» EXERCISE PROMPT
For the word "pose", state how many lines below contain it. Give no other text.

» RAW DATA
═══

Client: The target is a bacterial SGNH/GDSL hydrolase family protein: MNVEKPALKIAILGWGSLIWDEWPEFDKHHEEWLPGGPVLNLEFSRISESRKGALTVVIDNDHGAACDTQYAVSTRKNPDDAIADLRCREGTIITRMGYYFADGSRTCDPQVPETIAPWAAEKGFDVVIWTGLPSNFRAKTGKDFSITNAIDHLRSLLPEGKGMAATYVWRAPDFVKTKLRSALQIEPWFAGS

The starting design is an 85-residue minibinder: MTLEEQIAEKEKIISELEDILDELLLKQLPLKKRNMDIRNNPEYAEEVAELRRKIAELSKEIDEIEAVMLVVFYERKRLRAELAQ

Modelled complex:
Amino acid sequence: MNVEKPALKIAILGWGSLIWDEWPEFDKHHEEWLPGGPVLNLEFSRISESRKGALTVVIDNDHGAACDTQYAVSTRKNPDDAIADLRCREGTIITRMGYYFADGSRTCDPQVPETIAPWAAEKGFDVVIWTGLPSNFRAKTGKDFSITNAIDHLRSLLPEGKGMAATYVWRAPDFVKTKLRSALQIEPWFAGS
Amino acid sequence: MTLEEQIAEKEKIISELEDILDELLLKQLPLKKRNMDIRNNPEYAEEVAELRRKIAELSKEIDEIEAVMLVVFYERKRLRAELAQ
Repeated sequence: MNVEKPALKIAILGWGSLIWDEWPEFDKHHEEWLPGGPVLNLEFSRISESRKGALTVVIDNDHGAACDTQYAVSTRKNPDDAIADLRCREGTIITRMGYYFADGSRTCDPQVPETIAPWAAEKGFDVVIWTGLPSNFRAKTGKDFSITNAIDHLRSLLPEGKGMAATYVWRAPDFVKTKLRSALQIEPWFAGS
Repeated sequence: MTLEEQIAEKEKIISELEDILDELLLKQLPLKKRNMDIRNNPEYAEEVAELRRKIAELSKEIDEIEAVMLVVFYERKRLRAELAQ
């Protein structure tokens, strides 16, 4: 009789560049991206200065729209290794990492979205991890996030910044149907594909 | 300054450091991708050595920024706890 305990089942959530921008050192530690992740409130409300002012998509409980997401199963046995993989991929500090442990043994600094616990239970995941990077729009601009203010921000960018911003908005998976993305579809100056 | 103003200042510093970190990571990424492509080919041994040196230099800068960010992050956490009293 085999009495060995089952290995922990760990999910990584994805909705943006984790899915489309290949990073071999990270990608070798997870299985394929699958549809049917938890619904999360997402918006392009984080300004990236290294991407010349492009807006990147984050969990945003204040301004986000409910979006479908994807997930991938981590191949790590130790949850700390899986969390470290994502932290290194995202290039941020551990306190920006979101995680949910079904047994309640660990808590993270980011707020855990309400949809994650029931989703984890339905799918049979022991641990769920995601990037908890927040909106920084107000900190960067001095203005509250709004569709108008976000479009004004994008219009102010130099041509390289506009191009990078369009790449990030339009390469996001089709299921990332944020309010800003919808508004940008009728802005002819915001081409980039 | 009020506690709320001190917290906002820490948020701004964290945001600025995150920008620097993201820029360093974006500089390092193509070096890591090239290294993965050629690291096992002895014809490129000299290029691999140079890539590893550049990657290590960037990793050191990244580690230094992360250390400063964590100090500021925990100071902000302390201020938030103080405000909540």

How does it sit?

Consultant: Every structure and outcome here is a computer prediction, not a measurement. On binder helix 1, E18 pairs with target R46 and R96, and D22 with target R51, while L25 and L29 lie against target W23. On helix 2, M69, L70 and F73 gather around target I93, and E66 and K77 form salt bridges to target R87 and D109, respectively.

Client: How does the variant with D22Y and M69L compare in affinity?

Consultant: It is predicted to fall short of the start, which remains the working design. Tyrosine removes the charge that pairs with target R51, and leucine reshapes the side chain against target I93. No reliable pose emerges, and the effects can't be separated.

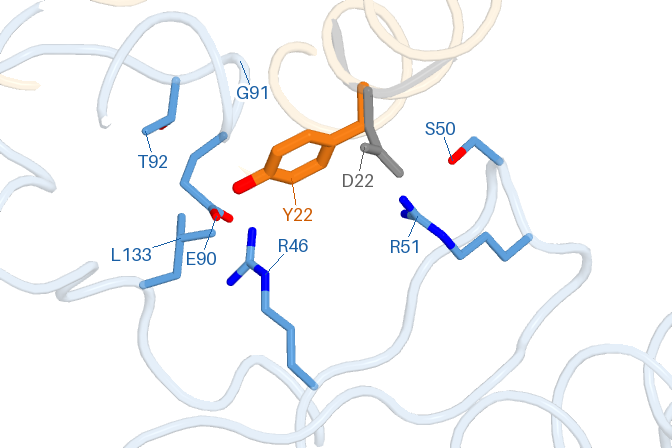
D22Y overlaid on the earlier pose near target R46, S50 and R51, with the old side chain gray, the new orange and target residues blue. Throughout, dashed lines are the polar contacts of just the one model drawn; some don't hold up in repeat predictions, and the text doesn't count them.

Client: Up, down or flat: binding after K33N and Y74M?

═══

» SOLVED EXERCISE
2